医学部 School of Medicine

医学部

School of Medicine

インタビュー

(2016年4月 取材)

過去からの時間軸の上に課題を位置づけ現状の解決と未来の方向性を導く

原徳壽

千葉県成田市 成田空港検疫所(現:医療法人社団静岡メディカルアライアンス)

所長/顧問原徳壽 京都府

迷いを感じたら新しい方向に挑む

成田空港には世界各国から多くの人が訪れ、多種多様な貨物が届きます。検疫所の規模も、全国の国際空港と国際貿易港に設置された中では最大で、現在は約120人体制で海外から感染症や病害虫が持ち込まれることや海外に持ち出されることを防いでいます。

国の医療行政に関わるきっかけは、偶然です。義務年限の9年間で臨床研修はもちろん、公衆衛生院、保健所、京都府庁での勤務などさまざまな経験をした最終年の夏、厚生省の医系技官になる誘いを受けました。当時は、自治体の仕事をいろいろと経験したのだから、国の行政も覗いてみようと考えた程度だったのですが、その結果、定年まで奉職することになりました。

人生は、何が転機となるか分かりません。ですから、経験を重ねながら考えればいい。自治医科大学で学ぶ皆さんは、在学中にほぼすべての診療科を経験でき、地域医療の現場に触れることもできます。それらを経験する中で、医師として進むべき道を探してみるのもいいでしょう。私の場合、振り返ると、迷った時は新しいことに取り組んできたように思います。迷いとは現状に満足していないことの表れと考え、それを打破するために新しい環境や仕事を選んできたのかもしれません。
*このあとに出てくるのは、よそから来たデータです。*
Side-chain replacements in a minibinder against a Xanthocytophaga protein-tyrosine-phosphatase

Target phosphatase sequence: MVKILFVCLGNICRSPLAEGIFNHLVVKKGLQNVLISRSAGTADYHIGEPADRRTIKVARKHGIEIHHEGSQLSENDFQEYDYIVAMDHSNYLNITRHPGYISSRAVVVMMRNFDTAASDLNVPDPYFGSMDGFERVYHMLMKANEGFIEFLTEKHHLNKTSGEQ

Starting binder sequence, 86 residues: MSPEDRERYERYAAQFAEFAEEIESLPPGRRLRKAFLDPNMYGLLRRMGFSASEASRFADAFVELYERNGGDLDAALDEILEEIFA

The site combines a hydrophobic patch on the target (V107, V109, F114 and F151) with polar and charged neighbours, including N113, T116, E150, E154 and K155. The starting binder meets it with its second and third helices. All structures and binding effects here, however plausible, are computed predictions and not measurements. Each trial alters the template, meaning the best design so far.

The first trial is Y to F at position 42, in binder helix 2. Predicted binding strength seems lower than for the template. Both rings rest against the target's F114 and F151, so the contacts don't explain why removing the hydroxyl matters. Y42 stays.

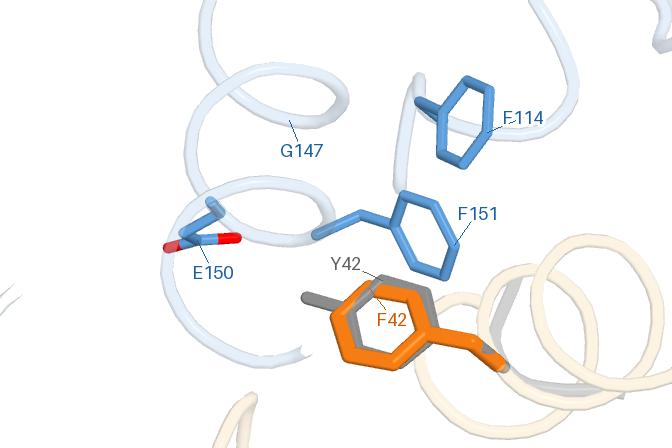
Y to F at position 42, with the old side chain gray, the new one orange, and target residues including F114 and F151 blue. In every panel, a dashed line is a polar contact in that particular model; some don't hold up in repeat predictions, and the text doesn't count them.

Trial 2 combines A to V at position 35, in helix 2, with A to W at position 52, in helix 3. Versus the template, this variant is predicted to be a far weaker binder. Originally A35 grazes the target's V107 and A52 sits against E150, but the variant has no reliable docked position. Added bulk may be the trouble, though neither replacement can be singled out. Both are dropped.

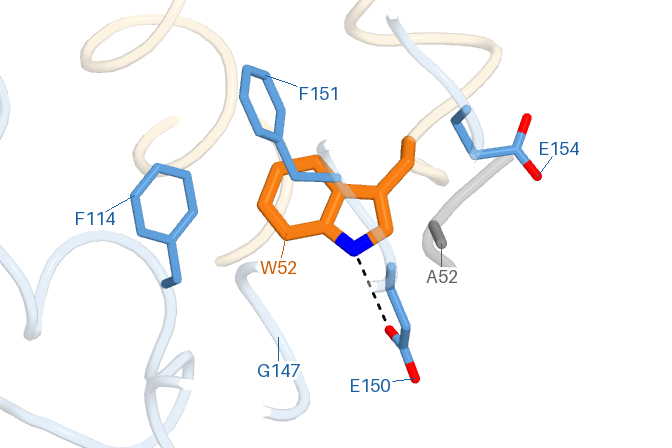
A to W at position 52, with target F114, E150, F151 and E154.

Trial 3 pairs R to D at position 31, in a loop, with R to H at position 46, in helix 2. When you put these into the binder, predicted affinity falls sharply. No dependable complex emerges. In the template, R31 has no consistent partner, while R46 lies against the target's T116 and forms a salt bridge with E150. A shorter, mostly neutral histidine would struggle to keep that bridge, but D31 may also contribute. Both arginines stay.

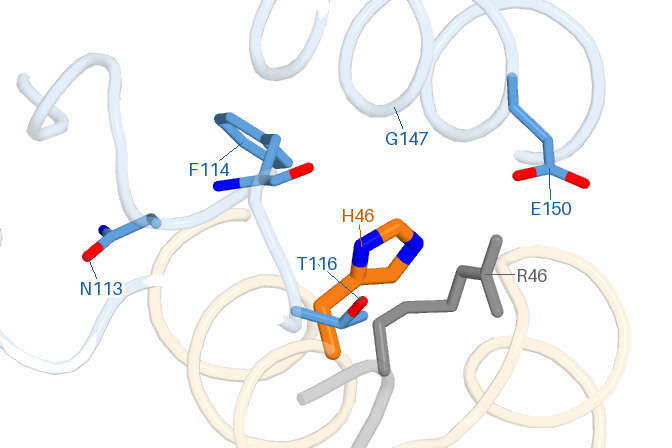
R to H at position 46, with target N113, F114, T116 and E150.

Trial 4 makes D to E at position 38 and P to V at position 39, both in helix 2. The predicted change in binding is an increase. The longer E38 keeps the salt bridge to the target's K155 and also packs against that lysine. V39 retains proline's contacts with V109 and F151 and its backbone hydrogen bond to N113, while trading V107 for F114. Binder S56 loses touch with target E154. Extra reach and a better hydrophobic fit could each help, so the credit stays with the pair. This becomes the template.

医系技官としては、着任時の名称でいえば厚生省、労働省、環境庁、文部科学省、防衛庁、そして厚生労働省と多くの省庁に籍を置き、その間に富山県へ出向もしています。そのため、医療に関わるさまざまな現場を経験しました。義務年限中の京都府庁での仕事を含めると、ハンセン病問題、地域での患者実態調査、結核感染症サーベイランスシステムの導入、医療計画の策定、水俣病の認定問題、看護学校での教育など多彩です。また、診療報酬の改定、診療所と病院との機能分化、医療法の改正など、今日に続く医療行政の過渡期に、それぞれの職務に当たりました。

患者不在では医療は成立しない

行政の仕事に絶対的な正解はありません。しかし、立場や価値観が異なる大勢の人が関わる中で、実行可能な最適解を導かなければなりません。私が判断の拠りどころとしたことは医師としての視点と、「いま何をすべきか」という規準でした。医師としては、患者さんを第一に考えました。患者さん不在では、医療は成立しないからです。また「いますべきこと」については、まず自分なりの疑問点を徹底的に追究します。常識とされることや前提を鵜呑みにせず、自分が納得できる解を得るまで「なぜ?」という疑問を投げかけ続けます。そして現状の課題はもちろん、そこに至る歴史や成立の背景を勉強した上で、現場にいる人の意見を数多く聞きました。過去からの時間軸の上に課題を位置づけることで、「いますべきこと」の結論と未来の方向性が必然的に見えてくるからです。

現在の仕事も同様です。検疫法は現職に着任後に勉強を始めました。世界では新しい感染症が出現し、医師として重要な関心事です。私の勉強も、まだ続きそうです。